WHAT YOU ARE ASKED TO DO:
Below are the records; give again exactly the line with "E12R is shown", the line with "E7R and E12S", and each line that lies between them, and nothing besides.

[[ RECORDS, beginning ]]

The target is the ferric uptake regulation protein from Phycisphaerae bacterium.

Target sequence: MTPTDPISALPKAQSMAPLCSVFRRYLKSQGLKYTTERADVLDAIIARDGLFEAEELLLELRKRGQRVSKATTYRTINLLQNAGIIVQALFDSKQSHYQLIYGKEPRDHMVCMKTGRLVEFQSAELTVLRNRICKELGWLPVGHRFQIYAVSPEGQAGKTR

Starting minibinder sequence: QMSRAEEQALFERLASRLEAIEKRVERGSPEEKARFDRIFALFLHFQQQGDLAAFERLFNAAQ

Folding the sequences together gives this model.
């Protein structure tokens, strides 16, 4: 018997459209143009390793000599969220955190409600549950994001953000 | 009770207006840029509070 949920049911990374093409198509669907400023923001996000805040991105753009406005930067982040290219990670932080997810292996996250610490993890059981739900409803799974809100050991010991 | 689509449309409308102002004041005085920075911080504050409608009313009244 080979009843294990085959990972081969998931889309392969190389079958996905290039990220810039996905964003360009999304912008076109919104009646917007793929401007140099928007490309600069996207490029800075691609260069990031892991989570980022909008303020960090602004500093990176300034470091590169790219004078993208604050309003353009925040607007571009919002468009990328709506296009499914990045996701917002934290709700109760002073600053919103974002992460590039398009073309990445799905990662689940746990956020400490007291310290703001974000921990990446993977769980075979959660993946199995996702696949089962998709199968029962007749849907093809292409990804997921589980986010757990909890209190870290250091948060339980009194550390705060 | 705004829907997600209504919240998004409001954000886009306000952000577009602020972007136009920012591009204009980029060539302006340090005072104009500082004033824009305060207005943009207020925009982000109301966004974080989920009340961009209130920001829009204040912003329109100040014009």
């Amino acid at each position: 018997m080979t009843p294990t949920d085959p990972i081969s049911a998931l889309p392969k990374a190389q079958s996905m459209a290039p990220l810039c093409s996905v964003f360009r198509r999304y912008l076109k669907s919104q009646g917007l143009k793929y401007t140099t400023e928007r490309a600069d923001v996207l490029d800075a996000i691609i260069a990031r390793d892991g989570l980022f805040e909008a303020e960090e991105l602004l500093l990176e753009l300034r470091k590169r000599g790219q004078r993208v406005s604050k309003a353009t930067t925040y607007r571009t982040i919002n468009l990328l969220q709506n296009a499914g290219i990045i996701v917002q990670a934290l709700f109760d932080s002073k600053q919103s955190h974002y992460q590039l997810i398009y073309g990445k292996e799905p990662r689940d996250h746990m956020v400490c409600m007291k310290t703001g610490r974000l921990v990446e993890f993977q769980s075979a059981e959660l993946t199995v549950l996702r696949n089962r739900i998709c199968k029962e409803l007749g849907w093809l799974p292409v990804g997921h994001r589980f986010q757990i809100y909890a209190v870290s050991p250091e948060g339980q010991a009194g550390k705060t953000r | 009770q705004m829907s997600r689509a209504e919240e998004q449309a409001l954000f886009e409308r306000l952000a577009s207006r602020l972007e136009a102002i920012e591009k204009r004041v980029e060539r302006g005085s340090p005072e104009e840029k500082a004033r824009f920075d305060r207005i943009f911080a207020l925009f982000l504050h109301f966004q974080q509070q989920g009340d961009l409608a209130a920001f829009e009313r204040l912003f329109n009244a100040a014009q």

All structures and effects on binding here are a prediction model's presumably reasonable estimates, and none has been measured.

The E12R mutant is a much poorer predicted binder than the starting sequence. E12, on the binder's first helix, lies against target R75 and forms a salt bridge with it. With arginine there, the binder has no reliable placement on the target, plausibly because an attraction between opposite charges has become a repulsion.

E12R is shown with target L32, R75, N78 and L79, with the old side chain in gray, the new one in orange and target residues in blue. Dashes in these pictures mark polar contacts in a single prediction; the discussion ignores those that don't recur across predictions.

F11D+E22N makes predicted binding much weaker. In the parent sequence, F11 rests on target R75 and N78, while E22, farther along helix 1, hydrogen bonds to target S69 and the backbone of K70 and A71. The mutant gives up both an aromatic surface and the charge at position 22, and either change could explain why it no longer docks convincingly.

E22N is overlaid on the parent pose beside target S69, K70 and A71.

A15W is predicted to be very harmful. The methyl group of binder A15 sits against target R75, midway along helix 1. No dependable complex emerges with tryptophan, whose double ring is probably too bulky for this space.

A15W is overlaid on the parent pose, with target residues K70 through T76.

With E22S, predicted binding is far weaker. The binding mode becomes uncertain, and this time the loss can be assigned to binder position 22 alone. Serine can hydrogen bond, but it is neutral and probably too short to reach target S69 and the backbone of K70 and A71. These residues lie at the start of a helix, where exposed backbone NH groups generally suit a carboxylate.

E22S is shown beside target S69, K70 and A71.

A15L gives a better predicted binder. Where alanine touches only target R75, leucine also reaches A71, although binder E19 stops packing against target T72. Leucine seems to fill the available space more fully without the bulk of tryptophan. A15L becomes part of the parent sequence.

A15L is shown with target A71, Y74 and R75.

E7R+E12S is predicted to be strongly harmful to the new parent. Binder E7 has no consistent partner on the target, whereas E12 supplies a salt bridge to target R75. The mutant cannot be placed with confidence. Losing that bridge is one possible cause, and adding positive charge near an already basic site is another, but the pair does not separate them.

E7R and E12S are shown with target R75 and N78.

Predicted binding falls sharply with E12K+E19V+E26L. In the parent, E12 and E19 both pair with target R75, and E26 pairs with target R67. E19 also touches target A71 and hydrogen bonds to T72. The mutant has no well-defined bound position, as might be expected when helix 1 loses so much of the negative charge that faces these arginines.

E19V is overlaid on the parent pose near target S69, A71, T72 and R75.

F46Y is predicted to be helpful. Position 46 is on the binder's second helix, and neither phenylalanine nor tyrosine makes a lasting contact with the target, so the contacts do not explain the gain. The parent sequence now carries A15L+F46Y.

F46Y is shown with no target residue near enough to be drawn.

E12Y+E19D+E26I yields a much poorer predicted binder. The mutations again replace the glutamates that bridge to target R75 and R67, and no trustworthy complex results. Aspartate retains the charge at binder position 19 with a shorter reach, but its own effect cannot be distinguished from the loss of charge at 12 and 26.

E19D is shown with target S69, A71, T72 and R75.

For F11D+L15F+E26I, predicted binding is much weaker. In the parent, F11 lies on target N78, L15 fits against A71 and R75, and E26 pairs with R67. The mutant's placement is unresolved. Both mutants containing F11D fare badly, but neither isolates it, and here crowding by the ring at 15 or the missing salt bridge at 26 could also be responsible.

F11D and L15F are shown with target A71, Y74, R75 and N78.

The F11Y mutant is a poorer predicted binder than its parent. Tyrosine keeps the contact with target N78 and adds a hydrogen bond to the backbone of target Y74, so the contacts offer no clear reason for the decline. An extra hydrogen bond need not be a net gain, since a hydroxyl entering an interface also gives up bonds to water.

[[ RECORDS, end ]]
[[ RECORDS, beginning ]]

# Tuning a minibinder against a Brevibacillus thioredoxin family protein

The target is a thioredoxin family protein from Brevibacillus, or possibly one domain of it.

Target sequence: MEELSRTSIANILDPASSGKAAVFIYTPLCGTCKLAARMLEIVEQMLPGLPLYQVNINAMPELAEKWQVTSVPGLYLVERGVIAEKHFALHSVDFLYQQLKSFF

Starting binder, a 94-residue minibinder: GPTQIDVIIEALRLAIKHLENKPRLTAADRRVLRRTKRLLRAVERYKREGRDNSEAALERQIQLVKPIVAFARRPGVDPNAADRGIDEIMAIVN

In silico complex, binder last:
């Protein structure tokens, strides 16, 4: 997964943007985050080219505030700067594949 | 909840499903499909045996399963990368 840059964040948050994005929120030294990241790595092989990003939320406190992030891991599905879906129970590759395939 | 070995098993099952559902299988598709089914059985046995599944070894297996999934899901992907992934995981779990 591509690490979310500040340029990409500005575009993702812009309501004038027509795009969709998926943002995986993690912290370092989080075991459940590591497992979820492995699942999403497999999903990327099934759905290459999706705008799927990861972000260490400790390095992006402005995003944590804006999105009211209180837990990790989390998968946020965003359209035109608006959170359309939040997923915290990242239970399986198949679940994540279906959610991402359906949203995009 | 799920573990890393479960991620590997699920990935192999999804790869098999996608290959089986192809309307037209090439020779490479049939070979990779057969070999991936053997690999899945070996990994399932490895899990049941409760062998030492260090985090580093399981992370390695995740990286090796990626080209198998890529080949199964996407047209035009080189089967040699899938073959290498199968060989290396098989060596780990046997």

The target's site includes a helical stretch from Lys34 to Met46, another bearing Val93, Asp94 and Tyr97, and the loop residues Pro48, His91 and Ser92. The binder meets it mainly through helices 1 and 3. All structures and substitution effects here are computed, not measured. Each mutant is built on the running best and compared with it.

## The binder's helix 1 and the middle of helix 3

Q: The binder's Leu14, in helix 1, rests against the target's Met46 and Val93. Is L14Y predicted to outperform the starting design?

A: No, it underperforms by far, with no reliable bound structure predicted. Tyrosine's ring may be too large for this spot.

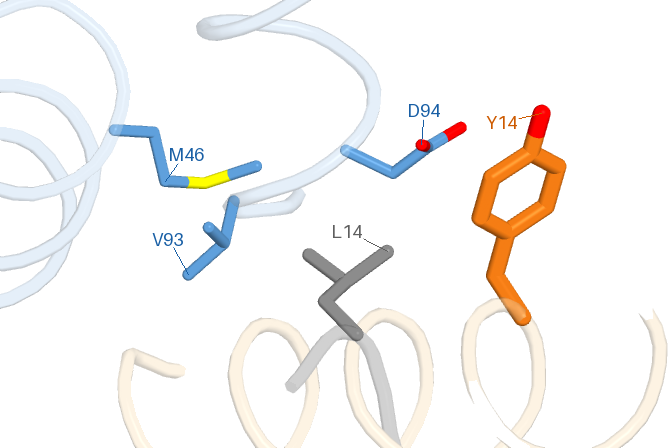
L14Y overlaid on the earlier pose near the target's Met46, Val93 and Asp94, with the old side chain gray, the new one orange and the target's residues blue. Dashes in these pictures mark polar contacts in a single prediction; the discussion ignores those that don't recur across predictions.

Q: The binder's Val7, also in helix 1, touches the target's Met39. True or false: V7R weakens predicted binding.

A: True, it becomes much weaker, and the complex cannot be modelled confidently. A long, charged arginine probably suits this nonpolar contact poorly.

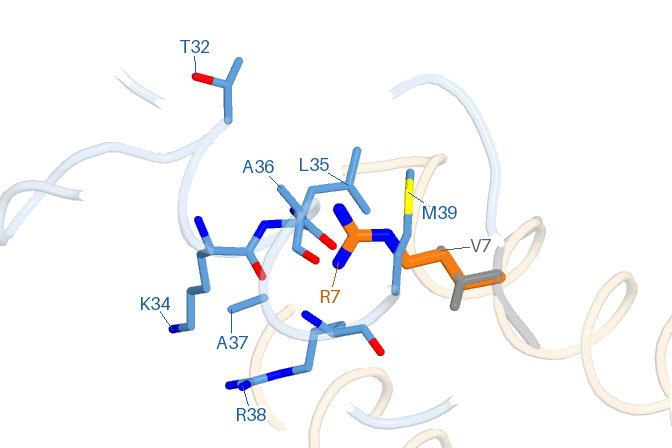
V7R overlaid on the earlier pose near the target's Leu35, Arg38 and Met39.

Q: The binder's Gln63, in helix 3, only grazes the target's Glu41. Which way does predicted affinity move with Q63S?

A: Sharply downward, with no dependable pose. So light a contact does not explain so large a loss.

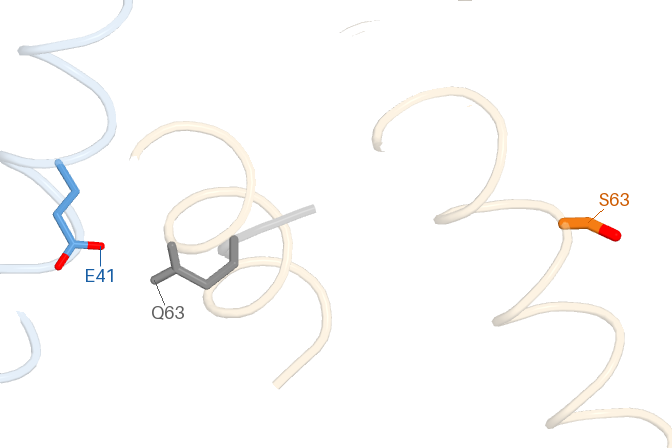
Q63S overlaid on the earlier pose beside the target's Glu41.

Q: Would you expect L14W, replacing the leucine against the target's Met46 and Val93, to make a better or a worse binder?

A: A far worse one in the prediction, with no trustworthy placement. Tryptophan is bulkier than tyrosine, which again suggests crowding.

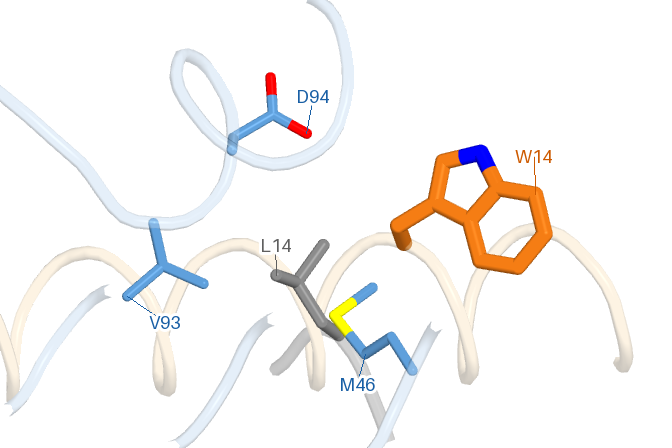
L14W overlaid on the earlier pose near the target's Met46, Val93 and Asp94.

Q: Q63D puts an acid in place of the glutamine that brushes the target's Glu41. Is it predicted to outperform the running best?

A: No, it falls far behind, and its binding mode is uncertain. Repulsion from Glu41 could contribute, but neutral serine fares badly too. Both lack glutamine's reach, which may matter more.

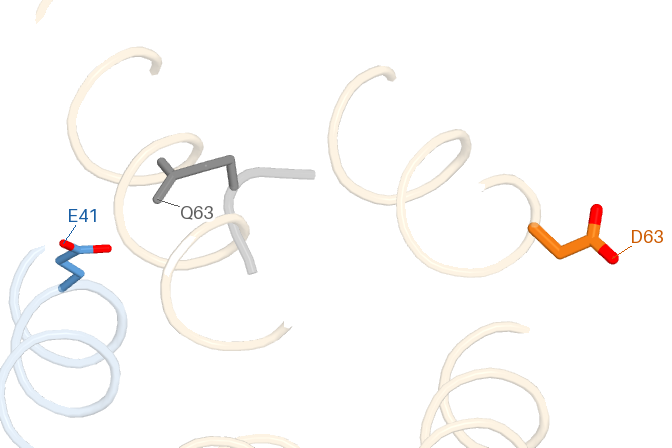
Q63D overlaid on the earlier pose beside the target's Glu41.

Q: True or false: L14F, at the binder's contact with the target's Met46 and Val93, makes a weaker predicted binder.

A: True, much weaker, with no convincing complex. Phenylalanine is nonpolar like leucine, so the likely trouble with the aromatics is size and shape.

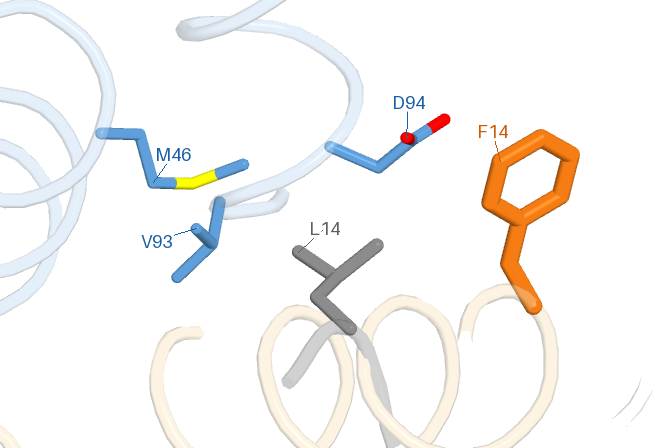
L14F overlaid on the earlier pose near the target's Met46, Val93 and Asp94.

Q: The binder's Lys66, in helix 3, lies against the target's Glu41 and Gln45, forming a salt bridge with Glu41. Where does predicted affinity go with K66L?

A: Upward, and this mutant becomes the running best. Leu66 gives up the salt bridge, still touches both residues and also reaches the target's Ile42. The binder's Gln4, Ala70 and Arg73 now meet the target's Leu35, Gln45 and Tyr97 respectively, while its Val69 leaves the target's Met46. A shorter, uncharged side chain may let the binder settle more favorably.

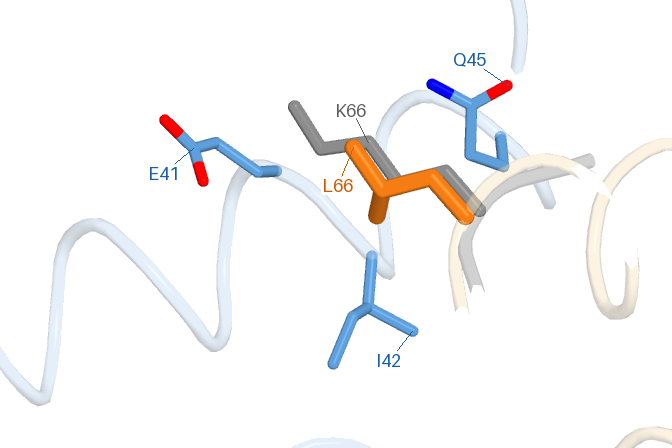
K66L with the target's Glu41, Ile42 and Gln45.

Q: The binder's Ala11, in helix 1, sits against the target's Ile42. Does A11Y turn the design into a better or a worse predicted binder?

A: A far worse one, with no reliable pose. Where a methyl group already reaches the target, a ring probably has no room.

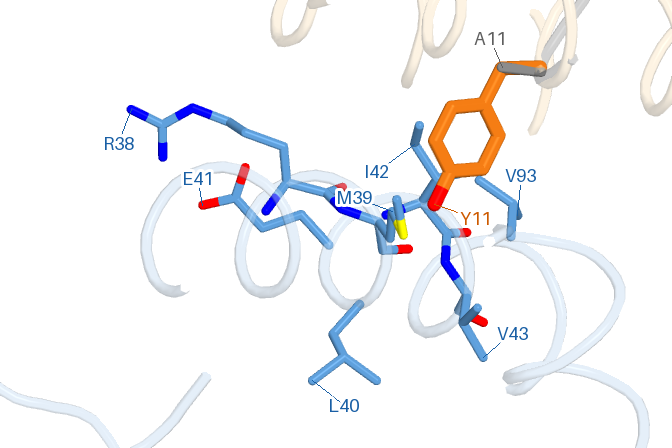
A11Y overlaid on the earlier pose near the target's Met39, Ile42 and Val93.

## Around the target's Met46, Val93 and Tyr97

[[ RECORDS, end ]]

RESPONSE BOX:
E12R is shown with target L32, R75, N78 and L79, with the old side chain in gray, the new one in orange and target residues in blue. Dashes in these pictures mark polar contacts in a single prediction; the discussion ignores those that don't recur across predictions.

F11D+E22N makes predicted binding much weaker. In the parent sequence, F11 rests on target R75 and N78, while E22, farther along helix 1, hydrogen bonds to target S69 and the backbone of K70 and A71. The mutant gives up both an aromatic surface and the charge at position 22, and either change could explain why it no longer docks convincingly.

E22N is overlaid on the parent pose beside target S69, K70 and A71.

A15W is predicted to be very harmful. The methyl group of binder A15 sits against target R75, midway along helix 1. No dependable complex emerges with tryptophan, whose double ring is probably too bulky for this space.

A15W is overlaid on the parent pose, with target residues K70 through T76.

With E22S, predicted binding is far weaker. The binding mode becomes uncertain, and this time the loss can be assigned to binder position 22 alone. Serine can hydrogen bond, but it is neutral and probably too short to reach target S69 and the backbone of K70 and A71. These residues lie at the start of a helix, where exposed backbone NH groups generally suit a carboxylate.

E22S is shown beside target S69, K70 and A71.

A15L gives a better predicted binder. Where alanine touches only target R75, leucine also reaches A71, although binder E19 stops packing against target T72. Leucine seems to fill the available space more fully without the bulk of tryptophan. A15L becomes part of the parent sequence.

A15L is shown with target A71, Y74 and R75.

E7R+E12S is predicted to be strongly harmful to the new parent. Binder E7 has no consistent partner on the target, whereas E12 supplies a salt bridge to target R75. The mutant cannot be placed with confidence. Losing that bridge is one possible cause, and adding positive charge near an already basic site is another, but the pair does not separate them.

E7R and E12S are shown with target R75 and N78.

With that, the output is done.